Stack: Vanilla HTML/CSS/JS, no build system. Nginx + Python ingest hub on a Jetson Orin Nano. Thompson Sampling implemented in ~50 lines of client-side JS.


Timing Notes

  • Best submission times for HN: Tuesday–Thursday, 8-10am ET (when US + Europe overlap). Avoid weekends and Monday mornings.
  • Upvote strategy: Share the direct HN link (not the project URL) with anyone who might upvote. The first 30 minutes are critical — HN's ranking algorithm heavily weights early velocity.
  • Be present: Reply to every comment in the first 2 hours. HN rewards engaged founders. Comments boost the post's ranking.

Anticipated HN Questions & Prepared Responses

"Why not just use OpenAI Gym / Atari environments?"

Good question — those environments give the model direct access to game state (RAM values, reward signals). We're deliberately training from raw pixels only, the same visual input a human gets. The goal is a general-purpose screen-reading model, not a game-specific agent. Think of it as training the "eyes" rather than the "brain."

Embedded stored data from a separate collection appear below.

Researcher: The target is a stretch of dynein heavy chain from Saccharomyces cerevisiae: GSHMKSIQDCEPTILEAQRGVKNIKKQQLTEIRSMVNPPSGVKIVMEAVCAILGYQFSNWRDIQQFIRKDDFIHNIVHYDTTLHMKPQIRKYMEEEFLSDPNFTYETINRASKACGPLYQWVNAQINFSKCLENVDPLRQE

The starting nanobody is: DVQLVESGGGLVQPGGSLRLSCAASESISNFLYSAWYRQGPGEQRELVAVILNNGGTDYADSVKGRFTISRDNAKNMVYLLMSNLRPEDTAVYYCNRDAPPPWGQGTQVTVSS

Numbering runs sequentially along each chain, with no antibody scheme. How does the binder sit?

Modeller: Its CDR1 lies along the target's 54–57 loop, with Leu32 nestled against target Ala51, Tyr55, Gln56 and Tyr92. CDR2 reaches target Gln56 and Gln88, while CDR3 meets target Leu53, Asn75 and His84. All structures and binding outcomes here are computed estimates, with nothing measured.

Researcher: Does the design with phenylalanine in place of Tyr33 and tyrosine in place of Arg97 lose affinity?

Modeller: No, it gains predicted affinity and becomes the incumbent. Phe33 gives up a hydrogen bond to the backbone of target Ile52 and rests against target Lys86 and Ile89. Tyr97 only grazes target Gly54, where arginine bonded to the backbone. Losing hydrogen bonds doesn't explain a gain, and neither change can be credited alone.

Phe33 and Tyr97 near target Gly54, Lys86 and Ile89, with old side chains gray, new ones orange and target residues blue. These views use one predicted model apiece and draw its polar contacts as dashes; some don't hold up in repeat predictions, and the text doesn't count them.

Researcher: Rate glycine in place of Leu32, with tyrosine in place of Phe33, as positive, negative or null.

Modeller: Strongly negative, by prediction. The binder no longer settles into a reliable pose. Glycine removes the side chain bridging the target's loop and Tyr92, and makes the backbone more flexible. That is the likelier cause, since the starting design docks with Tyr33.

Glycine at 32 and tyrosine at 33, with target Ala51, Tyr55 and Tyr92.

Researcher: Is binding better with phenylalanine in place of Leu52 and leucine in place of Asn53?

"How much data do you actually need?"

Still figuring this out honestly. We have [X] hours of gameplay so far across [Y] sessions. Early results show the model can distinguish game states (menu vs playing vs game-over) after ~2 hours of data per game. Meaningful play behavior requires significantly more. The dashboard at ssd.digitalsurface.com shows current progress.

"Isn't this just behavioral cloning? That doesn't generalize."

You're right that pure behavioral cloning has a compounding error problem. We're using it as a starting point — the human demonstrations bootstrap the model, and we plan to layer on self-play / RL fine-tuning once the model has a reasonable policy to start from. DAgger-style approaches are on the roadmap.

"Privacy concerns with recording screen + inputs?"

The recorder only captures the game canvas (not the full screen), and only keyboard events while the game tab is focused. No personal data, no cookies beyond a random session ID. All processing happens on a Jetson in my house, not in the cloud. The code is open — you can read recorder.js, it's ~100 lines.

"The 'online users' count looks fake."

Fair catch — the online count is simulated (random 8-26, fluctuates). I should either make it real (WebSocket presence) or remove it. Appreciate the honesty check. [Note to self: consider removing or replacing before launch if this feels dishonest.]

"Why a Jetson and not a cloud GPU?"

Cost. A Jetson Orin Nano is a one-time $250 purchase. It runs inference, serves the site, and handles the training pipeline 24/7 for ~15W of power. Cloud GPUs would cost more per month than the hardware cost to buy. For a side project this is the right tradeoff.